The super system is designed to help Australians easily save for retirement during their working lives. But did you know there are still a couple of ways to boost your balance in retirement?
Here are a few ways you could do it:
Downsize your home
Review your investment options
Make voluntary contributions
If you’ve reached your preservation age and want to start tapping into your super while you keep working for a little while longer, you can deposit some of your super savings into an income account as a transition to retirement member.
You can then start receiving regular payments from this account, helping make up the difference in your salary from your reduced work hours.
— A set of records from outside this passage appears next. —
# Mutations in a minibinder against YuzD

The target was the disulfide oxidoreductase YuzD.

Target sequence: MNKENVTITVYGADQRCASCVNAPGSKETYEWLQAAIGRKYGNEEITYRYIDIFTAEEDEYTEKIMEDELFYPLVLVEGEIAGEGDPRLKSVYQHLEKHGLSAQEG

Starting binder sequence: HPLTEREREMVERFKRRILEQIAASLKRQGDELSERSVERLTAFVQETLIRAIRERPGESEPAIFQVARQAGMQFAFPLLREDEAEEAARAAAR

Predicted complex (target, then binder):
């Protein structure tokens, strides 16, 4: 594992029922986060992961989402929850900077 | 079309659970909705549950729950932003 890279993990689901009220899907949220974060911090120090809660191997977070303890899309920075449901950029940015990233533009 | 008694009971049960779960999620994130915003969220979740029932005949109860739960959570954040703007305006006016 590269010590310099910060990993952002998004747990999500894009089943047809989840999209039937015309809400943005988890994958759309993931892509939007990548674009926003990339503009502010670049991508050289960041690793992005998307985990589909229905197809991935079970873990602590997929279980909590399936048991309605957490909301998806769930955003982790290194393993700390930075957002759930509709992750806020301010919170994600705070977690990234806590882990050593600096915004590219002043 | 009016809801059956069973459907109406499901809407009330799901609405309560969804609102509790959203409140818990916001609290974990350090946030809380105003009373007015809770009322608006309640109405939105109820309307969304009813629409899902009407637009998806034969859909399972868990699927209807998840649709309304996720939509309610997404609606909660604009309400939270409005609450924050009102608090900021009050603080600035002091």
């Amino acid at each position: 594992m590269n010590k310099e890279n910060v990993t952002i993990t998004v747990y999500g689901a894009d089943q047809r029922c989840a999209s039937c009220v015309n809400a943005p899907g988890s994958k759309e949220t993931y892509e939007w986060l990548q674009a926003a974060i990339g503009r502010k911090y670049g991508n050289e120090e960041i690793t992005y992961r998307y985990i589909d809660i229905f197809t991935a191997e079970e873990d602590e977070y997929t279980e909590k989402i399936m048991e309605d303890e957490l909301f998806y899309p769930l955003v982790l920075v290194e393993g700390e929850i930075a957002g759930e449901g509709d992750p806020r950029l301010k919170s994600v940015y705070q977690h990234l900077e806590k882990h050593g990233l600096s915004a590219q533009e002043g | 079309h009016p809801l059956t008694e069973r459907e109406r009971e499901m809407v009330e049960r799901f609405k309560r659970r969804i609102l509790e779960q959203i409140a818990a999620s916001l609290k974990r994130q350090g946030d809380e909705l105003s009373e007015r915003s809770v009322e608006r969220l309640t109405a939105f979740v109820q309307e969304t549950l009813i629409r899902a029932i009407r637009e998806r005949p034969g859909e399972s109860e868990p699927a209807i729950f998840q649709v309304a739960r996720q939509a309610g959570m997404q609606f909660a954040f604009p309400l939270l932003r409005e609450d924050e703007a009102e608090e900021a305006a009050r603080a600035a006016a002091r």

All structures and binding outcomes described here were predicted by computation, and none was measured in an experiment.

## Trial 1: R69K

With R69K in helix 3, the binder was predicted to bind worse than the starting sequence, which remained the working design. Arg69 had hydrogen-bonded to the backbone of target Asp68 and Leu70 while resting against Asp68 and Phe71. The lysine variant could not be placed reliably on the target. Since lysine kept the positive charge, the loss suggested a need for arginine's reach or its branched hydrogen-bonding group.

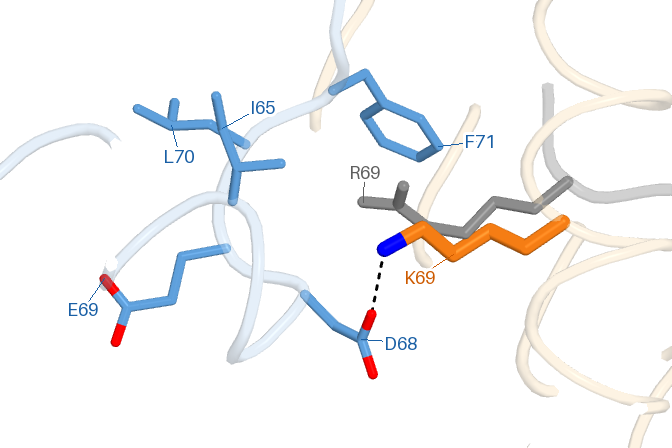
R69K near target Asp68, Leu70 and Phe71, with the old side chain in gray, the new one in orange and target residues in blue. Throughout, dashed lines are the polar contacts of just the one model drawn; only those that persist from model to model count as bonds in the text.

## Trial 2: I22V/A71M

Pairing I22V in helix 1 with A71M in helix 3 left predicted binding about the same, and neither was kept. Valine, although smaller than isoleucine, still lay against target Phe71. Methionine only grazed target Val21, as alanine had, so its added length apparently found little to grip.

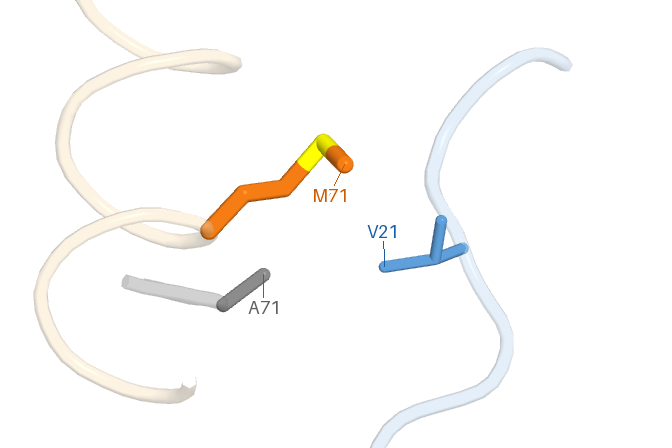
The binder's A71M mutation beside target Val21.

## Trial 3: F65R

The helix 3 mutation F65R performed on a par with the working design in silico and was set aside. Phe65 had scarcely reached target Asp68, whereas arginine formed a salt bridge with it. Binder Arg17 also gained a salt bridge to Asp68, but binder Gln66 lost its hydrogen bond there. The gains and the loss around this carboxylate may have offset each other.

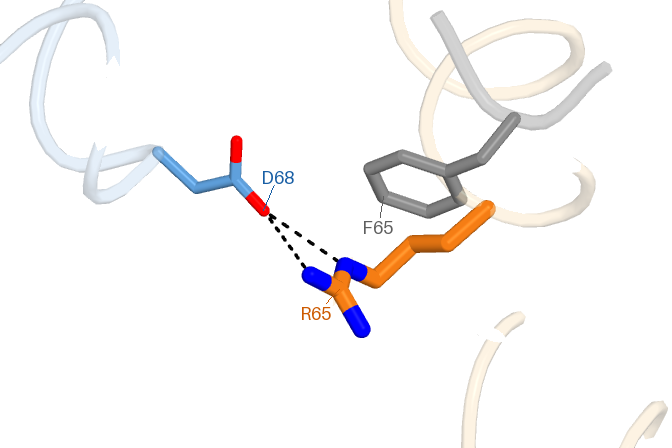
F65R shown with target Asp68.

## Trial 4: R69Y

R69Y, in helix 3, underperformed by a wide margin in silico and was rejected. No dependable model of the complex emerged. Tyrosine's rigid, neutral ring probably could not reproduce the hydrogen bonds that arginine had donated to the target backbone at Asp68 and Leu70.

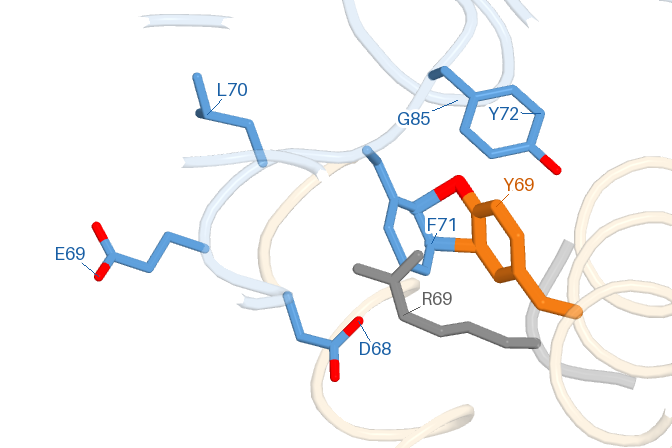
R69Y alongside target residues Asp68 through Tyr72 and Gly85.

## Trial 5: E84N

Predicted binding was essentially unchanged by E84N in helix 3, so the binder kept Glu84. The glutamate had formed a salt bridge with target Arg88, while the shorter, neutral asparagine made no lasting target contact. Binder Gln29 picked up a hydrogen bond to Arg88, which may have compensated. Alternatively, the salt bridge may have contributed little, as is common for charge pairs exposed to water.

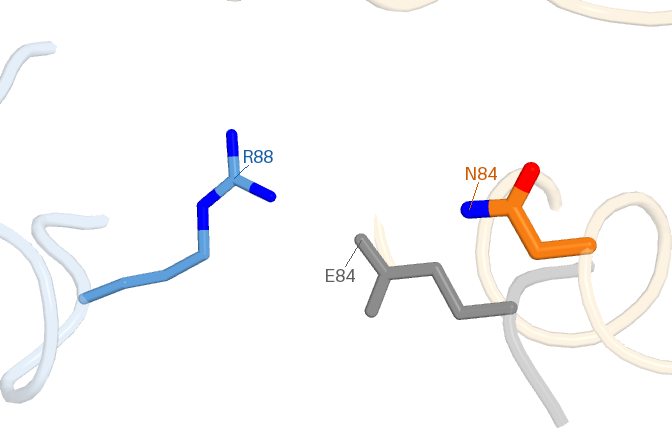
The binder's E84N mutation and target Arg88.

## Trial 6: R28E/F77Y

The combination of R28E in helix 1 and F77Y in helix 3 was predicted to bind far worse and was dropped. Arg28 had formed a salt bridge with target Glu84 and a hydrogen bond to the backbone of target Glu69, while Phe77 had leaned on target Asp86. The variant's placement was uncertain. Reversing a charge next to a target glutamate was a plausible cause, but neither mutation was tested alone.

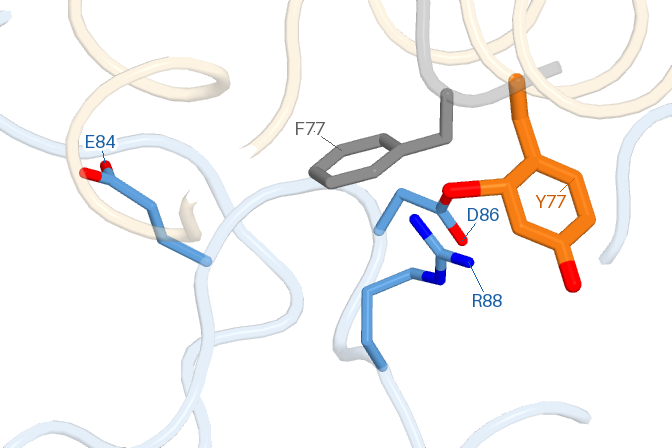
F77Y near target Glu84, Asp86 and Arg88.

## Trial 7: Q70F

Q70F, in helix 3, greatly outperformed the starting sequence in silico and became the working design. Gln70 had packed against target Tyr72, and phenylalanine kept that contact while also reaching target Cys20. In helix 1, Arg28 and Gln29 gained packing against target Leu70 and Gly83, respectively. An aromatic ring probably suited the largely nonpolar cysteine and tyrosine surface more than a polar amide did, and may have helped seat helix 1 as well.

Because you’re still working, your super account will continue to receive employer contributions and any voluntary contributions you make.
If you’re still working after turning 67, your employer will be paying your Superannuation Guarantee contributions, and you might also be eligible to make voluntary contributions to your super.
In order to do so, you have to satisfy something called the ‘work test’: to satisfy the work test from 2020/21 onwards, you must be between 67 and 74 years old, and have worked at least 40 hours within 30 consecutive days in the financial year in which you are making the contributions.
Another rule, called the ‘work test exemption’, allows an individual aged between 67 to 74 to make voluntary contributions for a further 12 months from the end of the financial year in which they last met the work test.
In order to qualify for the exemption, their total super balance must be less than $300,000 and they must not have used the exemption previously.
The usual contributions caps continue to apply.
The concessional contributions cap, for contributions from your pre-tax salary is currently $25,000 a year, while the non-concessional contributions cap, for contributions from your after-tax salary, is $100,000 a year.